We can use trig substitution for b also - I find it easier to solve the square-root problems with trig substitution.

\(\displaystyle \int \dfrac{x }{\sqrt{9 - x^{2}} }dx\) → x = 3 * sin(Θ) & dx = 3 * cos(Θ) dΘ

= \(\displaystyle \displaystyle\int \dfrac{3*sin(\theta)}{\sqrt{9 - 9*sin^{2}(\theta)} }3*cos(\theta) dΘ\)

= \(\displaystyle 3\displaystyle\int sin(\theta) dΘ\)

=-3 * cos(Θ) + C

Now substitute back.....

 

[Jason76]

We can use trig substitution for b also - I find it easier to solve the square-root problems with trig substitution.

\(\displaystyle \int \dfrac{x }{\sqrt{9 - x^{2}} }dx\) → x = 3 * sin(Θ) & dx = 3 * cos(Θ) dΘ

= \(\displaystyle \displaystyle\int \dfrac{3*sin(\theta)}{\sqrt{9 - 9*sin^{2}(\theta)} }3*cos(\theta) dΘ\)

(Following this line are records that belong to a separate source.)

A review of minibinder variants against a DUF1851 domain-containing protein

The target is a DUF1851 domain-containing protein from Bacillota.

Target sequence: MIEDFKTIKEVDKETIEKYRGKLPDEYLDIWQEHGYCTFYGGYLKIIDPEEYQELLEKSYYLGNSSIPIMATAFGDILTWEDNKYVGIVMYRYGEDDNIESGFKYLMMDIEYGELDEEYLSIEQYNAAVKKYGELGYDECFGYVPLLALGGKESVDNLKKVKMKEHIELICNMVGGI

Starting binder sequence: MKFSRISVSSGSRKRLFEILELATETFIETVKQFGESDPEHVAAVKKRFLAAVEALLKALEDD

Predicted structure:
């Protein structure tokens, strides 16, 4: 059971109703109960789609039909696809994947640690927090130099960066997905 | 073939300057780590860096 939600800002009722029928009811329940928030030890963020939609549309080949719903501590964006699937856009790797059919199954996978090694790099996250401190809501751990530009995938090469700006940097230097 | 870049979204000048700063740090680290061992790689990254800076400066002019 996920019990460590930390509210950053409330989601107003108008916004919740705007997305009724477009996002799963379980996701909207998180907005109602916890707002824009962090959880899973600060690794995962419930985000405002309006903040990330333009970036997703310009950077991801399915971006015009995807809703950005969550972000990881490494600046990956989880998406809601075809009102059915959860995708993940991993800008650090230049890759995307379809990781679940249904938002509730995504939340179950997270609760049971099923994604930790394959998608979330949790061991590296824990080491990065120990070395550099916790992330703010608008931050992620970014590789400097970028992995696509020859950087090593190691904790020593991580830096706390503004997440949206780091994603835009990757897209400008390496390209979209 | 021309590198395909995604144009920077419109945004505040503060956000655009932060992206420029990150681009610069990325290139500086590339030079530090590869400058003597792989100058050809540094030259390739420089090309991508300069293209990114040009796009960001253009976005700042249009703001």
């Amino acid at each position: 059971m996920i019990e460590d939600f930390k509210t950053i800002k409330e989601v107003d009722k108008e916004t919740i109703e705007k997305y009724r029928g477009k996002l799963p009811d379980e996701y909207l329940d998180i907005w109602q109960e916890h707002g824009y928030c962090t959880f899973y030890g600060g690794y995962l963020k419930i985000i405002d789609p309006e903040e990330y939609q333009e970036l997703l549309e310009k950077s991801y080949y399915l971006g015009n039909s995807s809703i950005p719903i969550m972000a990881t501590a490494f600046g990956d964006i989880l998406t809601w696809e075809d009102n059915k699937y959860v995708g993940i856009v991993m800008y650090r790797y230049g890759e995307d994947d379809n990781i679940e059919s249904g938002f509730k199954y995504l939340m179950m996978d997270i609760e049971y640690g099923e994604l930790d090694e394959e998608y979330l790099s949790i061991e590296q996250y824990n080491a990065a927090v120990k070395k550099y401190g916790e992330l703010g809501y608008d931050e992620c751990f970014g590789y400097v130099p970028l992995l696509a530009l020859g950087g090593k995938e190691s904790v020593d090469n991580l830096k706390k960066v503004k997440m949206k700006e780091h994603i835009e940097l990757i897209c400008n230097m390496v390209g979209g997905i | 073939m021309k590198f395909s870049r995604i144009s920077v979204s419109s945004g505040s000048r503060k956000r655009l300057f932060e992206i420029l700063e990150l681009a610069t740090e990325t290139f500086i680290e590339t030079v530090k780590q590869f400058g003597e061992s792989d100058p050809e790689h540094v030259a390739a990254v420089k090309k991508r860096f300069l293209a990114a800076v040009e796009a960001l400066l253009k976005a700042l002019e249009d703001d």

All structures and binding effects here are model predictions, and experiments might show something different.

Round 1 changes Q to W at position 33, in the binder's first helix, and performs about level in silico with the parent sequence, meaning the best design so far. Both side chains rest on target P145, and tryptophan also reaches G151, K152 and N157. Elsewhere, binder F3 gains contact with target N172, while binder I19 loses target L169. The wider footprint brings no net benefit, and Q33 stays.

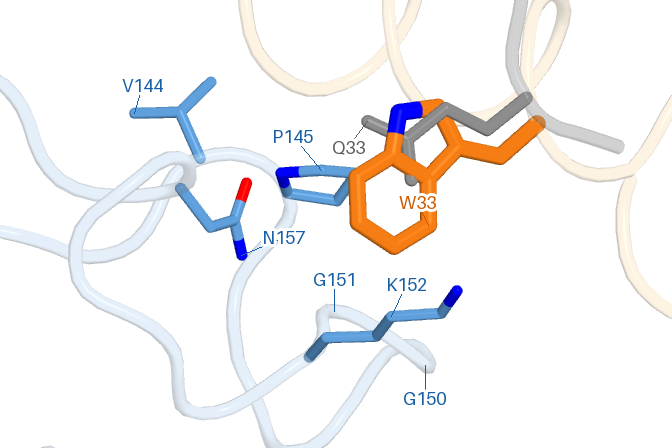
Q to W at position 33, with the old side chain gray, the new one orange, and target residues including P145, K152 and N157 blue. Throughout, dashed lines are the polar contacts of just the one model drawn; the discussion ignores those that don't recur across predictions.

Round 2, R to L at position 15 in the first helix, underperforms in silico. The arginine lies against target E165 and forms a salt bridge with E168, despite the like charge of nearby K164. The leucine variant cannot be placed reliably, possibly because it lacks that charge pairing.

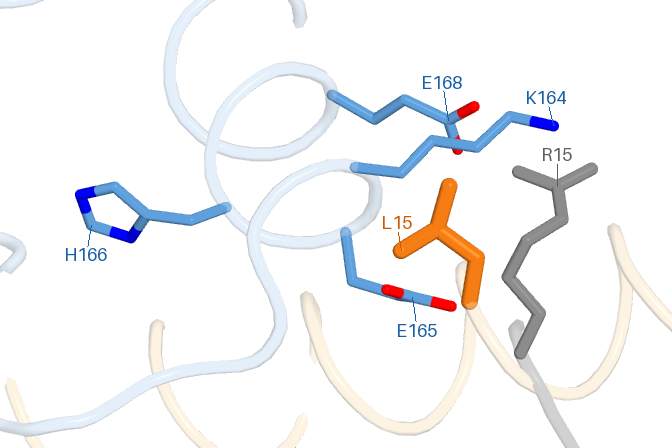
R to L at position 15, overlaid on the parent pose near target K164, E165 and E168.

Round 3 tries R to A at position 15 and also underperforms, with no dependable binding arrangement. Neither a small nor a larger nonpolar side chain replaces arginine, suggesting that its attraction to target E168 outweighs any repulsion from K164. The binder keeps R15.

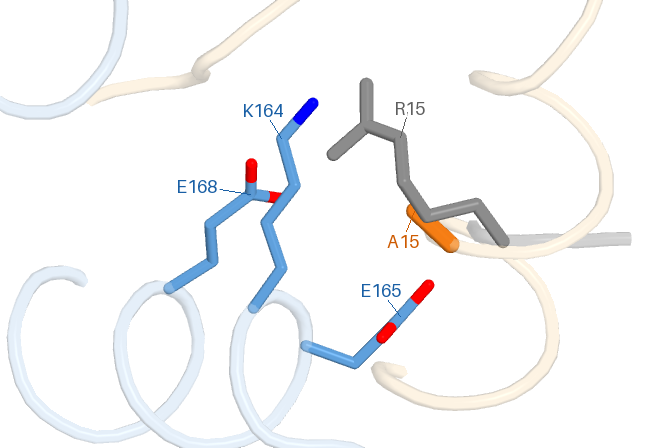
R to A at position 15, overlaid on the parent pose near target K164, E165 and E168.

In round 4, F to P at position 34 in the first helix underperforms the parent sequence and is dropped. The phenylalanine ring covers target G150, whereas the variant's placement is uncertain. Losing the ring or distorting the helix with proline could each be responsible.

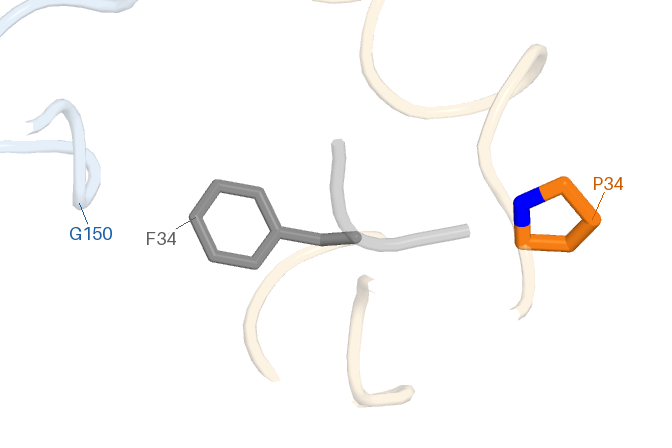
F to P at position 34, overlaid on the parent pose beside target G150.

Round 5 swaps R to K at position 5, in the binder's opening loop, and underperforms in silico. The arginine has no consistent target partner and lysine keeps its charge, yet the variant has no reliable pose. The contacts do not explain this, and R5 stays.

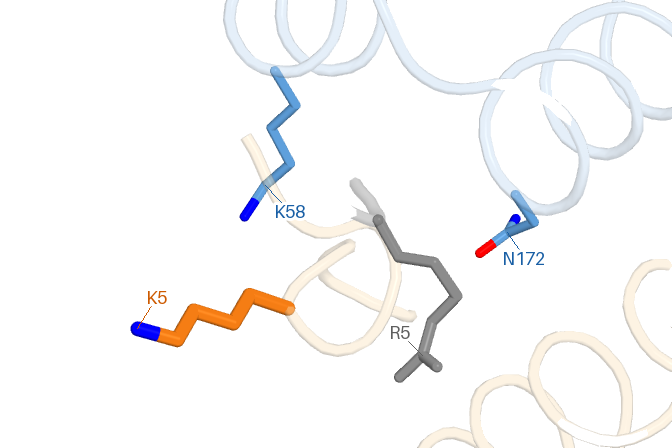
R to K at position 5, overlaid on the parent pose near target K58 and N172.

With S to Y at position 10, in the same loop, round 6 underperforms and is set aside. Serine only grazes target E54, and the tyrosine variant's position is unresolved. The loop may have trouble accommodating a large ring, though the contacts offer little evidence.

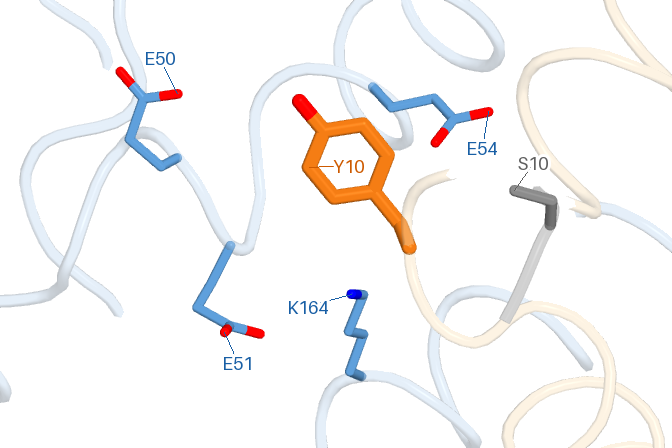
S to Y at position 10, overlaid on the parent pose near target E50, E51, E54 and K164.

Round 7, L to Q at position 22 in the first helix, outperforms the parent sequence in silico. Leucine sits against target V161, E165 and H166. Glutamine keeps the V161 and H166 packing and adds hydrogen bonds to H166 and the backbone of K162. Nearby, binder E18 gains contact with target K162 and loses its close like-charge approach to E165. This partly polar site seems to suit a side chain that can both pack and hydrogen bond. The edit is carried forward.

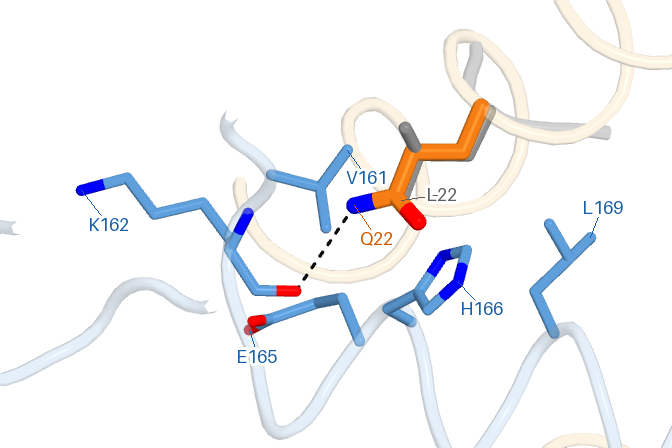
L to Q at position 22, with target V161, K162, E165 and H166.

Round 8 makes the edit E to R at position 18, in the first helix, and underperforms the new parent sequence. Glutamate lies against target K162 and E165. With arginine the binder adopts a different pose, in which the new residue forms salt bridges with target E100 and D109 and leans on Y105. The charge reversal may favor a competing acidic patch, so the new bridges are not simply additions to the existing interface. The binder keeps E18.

= \(\displaystyle 3\displaystyle\int sin(\theta) dΘ\)

=-3 * cos(Θ) + C

Now substitute back.....

But You can't implement the quickie formula (bypassing trig substitution): \(\displaystyle \int \dfrac{du}{\sqrt{a^{2} - u^{2}}} = \sin^{-1} \dfrac{u}{a} + C\) in this case (problem (b)), cause there is no 1 on top.